Treasury Secretary Steven Mnuchin, in a seeming effort to reassure markets Sunday, may have stirred up even more uncertainty when the Treasury issued a statement after his calls with major bank CEOs. Mnuchin said growth remains strong, and there's robust activity from consumers and business. But the statement went further, saying there was "ample liquidity" available for lending to consumers and business.

"We are in the U.S. enjoying record financial liquidity availability, and that's still the case. You can't count Mnuchin's maneuver as pragmatic or policy driven. There's no case for that," said Kim Wallace, policy strategist at Eurasia Group. He said the Fed may be tightening financial conditions with its rate hikes, but the markets are months away from seeing much impact.

"Since Friday, we had the Treasury Secretary raise questions about financial stability, reports of the President asking if he could fire the Fed chairman, and a government shutdown," wrote Cowen policy strategists on Monday. "Our broad concern is that Team Trump might trigger the very downturn it wants to avoid."

Strategists see little chance for a near-term change that could calm volatility.

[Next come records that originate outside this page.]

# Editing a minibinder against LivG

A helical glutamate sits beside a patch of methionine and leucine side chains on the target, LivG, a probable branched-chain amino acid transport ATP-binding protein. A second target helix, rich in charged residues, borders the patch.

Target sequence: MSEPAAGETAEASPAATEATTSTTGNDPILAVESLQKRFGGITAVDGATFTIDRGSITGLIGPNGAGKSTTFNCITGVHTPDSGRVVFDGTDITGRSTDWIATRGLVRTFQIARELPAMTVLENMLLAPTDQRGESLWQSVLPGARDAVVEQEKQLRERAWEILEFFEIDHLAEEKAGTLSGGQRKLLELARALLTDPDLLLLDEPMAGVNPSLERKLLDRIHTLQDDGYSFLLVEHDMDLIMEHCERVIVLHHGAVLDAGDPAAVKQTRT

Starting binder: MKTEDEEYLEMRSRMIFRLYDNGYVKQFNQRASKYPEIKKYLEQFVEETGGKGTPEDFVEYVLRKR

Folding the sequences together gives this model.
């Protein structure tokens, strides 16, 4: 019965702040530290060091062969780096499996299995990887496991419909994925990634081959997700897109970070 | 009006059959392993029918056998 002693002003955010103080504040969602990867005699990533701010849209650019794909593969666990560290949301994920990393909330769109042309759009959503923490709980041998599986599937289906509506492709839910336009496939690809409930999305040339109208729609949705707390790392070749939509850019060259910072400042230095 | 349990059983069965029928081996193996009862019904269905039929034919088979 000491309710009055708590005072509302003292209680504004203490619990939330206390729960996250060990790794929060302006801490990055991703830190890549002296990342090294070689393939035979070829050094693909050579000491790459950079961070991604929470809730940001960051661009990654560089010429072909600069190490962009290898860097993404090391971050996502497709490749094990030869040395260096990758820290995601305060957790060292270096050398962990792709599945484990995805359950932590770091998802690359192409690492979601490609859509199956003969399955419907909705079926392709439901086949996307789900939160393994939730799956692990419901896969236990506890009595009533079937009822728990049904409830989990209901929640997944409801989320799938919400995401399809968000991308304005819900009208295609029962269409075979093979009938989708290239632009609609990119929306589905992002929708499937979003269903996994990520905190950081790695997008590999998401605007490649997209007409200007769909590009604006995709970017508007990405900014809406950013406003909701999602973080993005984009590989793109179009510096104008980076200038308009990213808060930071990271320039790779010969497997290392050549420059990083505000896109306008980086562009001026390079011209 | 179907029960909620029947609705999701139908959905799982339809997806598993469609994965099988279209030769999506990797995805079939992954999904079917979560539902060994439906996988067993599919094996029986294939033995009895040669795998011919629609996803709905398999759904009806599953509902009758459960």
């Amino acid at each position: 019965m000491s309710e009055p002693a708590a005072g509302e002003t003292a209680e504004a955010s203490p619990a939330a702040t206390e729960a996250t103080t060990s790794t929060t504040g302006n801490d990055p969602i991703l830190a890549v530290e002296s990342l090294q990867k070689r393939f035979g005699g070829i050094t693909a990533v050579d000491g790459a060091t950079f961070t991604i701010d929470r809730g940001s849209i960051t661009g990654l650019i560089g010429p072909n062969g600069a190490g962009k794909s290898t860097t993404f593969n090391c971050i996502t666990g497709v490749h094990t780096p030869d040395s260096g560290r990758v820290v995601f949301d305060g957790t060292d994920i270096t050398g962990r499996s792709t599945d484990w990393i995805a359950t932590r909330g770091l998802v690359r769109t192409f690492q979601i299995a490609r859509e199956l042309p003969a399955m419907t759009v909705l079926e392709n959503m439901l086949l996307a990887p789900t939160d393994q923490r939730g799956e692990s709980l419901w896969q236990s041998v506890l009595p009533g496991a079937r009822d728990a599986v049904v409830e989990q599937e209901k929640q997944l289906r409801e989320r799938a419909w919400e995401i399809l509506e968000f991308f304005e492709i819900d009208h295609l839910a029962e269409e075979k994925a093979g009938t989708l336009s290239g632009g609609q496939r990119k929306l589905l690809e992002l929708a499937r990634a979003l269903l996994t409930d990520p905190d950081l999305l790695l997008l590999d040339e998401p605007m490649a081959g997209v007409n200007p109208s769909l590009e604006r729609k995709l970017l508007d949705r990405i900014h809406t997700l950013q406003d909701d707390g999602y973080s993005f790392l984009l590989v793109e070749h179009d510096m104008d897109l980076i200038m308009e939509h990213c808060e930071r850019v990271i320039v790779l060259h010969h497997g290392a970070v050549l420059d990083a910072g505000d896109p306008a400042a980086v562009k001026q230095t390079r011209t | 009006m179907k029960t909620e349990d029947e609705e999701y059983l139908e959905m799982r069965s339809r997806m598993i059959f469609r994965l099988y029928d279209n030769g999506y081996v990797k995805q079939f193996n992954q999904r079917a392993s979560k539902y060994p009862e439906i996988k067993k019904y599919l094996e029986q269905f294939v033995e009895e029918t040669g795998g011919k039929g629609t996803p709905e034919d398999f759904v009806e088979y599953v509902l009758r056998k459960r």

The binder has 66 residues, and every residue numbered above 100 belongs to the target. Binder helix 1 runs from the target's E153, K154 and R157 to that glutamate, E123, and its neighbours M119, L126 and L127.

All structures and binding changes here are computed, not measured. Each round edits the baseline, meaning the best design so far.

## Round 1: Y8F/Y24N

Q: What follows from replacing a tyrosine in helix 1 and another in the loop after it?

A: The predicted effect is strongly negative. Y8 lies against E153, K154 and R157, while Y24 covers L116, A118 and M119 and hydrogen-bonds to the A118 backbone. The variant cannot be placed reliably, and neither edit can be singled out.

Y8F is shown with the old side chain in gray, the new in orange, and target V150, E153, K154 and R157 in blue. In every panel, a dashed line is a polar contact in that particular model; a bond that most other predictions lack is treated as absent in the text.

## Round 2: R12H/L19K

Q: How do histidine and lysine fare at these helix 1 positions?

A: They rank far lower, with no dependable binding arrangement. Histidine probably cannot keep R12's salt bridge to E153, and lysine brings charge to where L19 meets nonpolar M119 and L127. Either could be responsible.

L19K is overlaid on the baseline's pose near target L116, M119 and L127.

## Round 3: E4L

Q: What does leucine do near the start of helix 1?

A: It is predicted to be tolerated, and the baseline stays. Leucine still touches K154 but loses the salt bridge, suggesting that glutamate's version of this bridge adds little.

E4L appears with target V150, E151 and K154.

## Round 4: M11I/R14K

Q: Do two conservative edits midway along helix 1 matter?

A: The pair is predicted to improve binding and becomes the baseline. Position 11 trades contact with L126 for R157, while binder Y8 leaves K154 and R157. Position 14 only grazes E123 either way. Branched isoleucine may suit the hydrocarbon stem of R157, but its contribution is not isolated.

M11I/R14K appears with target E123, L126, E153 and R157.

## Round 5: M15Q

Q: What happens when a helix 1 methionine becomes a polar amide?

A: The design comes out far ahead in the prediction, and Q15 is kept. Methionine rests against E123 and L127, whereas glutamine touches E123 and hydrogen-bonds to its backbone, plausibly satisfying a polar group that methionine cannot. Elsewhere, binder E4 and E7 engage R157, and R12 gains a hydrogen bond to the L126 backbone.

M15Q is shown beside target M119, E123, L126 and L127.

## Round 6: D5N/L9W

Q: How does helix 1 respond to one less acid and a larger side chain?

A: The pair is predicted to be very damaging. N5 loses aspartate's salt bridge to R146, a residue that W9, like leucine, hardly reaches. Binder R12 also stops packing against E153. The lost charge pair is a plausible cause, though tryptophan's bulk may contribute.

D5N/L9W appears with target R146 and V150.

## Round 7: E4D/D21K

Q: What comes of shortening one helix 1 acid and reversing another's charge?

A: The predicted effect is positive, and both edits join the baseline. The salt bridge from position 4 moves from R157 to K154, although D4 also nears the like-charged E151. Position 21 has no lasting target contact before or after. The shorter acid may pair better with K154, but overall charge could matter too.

"The first place would be that the Democrats and Republicans at least are talking about how they're going to end the shutdown, and maybe the dawn comes from a different horizon...meaning don't expect any kind of enlightenment from Washington," said Stovall, adding maybe it would be a corporate-driven event, as earnings season approaches.

Wallace said there could be a change in sentiment if both Republicans and Democrats look beyond how their actions affect their base ahead of the 2020 election, and put the U.S. first.

"Why in the world would you, if you were the president of the United States, why would you actively meet with a very narrow slice of the 535 members of Congress to conclude that shutting down the government for any reason is good politics during the Christmas season?" said Wallace. "That shows a complete, abject lack of understanding of stewardship of government."

"The markets will figure out what the fundamentals mean in real time and in the future," he said. "What they rarely anticipate is that policy will actively in a discretionary, unprovoked basis, add to the wall of worry."

China trade tensions and the Fed interest rate hikes have been the biggest worries for stocks since the sell off began early in the fall. Strategists have been concerned that the combination of the two could tank an already slower growing economy next year. The Fed has forecast two more rate hikes next year, but many  on Wall Street expect it to do fewer.

Valliere said if Trump were able to show some real progress with China on trade, that could help to steady markets.

"If he is so tied to the stock market's performance, if he's so concerned, he has to show the markets more stability...He's part of the problem," said Valliere.